Today’s job: sleep.  Do not yet open eyes to the housekeeping and laundry put off through this week, waiting for you to wake up.

None of those things seem to have anything to do with writing.  They sound like the writer’s nemesis: a list of all the things that kept me from writing today.

I don’t see it that way.

To me, when I’ve just posted two articles on how to make the most of your writing time, it seems only fitting for the third to be about all the things that happen in the rest of our time, and the fact that some days your job is really just to sleep.  Some days, it is to mend house, or to jockey for strategic seating at your 8-year-old’s spring musical, or to go to work early to cover a friend’s class or to assist with the school Eucharist where the mayor shows up to honor your retiring head of school.  Other days it is to sit shoulder-to-shoulder as your son struggles through his first research project or be on hand as he dresses for his first dance.  Some nights it is to sit at a table along the sidewalk at Rocco’s Tacos with an old friend who has come to town, laughing and talking until the busboy says he needs to carry in the table and chairs because the bar is closed.

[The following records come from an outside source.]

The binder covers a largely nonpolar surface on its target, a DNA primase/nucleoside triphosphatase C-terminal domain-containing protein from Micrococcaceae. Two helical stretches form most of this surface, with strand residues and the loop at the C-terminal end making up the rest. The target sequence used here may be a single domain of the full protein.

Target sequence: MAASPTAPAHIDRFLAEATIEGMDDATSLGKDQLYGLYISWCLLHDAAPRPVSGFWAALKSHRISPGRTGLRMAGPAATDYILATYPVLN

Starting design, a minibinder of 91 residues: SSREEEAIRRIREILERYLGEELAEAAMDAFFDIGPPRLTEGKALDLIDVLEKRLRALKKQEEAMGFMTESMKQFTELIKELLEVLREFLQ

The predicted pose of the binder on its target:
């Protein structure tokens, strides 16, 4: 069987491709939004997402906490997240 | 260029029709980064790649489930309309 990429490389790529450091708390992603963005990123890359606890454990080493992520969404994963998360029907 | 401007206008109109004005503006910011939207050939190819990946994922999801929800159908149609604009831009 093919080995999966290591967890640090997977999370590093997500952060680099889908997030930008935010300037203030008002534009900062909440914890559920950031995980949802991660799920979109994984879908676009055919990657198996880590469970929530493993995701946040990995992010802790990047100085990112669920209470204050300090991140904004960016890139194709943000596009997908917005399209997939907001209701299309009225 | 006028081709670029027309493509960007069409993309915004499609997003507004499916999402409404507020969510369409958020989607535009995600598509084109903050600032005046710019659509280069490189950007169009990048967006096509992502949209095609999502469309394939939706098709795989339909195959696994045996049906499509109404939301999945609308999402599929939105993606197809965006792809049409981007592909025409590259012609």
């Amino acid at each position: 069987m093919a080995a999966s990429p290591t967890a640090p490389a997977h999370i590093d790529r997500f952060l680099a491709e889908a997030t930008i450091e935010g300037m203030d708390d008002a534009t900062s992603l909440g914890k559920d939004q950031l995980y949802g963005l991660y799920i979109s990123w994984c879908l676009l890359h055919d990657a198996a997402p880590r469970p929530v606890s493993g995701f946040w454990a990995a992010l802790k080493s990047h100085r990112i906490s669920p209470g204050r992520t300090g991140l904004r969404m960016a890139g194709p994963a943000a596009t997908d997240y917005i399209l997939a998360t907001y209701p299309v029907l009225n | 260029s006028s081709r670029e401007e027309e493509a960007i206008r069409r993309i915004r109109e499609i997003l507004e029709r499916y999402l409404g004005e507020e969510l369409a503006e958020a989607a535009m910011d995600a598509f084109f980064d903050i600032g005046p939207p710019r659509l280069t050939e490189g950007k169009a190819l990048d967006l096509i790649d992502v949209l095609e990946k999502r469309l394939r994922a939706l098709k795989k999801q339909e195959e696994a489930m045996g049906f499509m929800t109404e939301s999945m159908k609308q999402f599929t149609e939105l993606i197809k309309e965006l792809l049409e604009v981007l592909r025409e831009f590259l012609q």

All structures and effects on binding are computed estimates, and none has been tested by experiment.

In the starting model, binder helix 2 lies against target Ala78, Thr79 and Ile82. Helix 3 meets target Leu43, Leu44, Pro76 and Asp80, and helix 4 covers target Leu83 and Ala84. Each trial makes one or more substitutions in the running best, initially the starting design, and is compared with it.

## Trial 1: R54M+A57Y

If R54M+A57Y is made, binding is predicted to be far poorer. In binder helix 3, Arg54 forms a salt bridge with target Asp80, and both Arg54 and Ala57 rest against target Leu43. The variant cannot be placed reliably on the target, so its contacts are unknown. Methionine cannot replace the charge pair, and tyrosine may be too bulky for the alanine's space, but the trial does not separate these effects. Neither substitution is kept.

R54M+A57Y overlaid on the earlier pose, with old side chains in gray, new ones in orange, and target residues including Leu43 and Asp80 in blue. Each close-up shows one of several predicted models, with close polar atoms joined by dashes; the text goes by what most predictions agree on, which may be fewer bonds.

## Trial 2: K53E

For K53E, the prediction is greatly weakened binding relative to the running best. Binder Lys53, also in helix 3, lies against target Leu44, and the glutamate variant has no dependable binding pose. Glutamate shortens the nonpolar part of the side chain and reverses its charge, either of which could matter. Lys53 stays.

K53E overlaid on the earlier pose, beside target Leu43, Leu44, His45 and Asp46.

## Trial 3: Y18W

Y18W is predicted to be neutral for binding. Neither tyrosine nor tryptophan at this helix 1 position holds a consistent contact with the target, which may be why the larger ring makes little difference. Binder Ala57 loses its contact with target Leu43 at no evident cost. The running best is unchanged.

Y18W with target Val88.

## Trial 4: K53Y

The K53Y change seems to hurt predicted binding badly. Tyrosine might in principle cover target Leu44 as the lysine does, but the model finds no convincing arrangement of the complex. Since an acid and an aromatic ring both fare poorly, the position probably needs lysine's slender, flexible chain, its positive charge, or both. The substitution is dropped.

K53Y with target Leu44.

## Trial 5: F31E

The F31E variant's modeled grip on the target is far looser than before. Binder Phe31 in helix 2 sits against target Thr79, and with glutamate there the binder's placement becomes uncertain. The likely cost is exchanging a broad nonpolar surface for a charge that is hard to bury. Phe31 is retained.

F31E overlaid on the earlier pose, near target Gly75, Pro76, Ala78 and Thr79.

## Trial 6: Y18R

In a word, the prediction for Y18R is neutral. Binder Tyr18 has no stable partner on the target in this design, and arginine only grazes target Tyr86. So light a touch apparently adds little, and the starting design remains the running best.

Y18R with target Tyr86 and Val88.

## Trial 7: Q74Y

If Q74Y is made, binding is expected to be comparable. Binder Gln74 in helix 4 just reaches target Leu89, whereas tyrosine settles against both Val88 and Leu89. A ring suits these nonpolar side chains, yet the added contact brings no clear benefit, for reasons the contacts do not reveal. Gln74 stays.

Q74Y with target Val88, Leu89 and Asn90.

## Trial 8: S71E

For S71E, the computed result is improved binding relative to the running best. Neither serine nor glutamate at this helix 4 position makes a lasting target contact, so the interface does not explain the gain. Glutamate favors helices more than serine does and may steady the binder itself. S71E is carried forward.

Strategize your writing time, yes.  But there are days when a writer’s life is about the living of life, the connections with others.  When insight and understanding comes from having lived through the weakness of sickness or broken appliances or bad schedules and struggling children.

So today’s post is in honor of those days — recognizing that today’s writing chore really is to sleep, recovering from the week’s experience so I’ll have it in me to write tomorrow.

An observation I would offer is that much of this week I was pushed out of my comfort zone.  Things did not go the way I wanted. I had to put my intentional schedules aside to do things I hadn’t planned on doing. I even managed to back into my ex’s car in my driveway – while leaving him to watch our kids so I could go out to meet the boyfriend I’d dated before marriage. Crunch.

As writers, we don’t write “screw up” as a to-do item on our calendar, but isn’t the imperfection of life where much of inspiration comes from? Awkwardness, inconvenience, failures, crossed wires, confusion.  The realistic brokenness of life happens out there — not in all our planning while sitting at the computer or our writing desk or wherever we work — but sometimes in those hookie moments when we needed to be working but life intervened.  It’s just worth saying, to all of us struggling to work writing hours into our days, there are times to embrace the chaos of life, wecome it in and even count it as part of your writing goal.

I wish you all a productive week — in the hours things go as you planned, and when they don’t!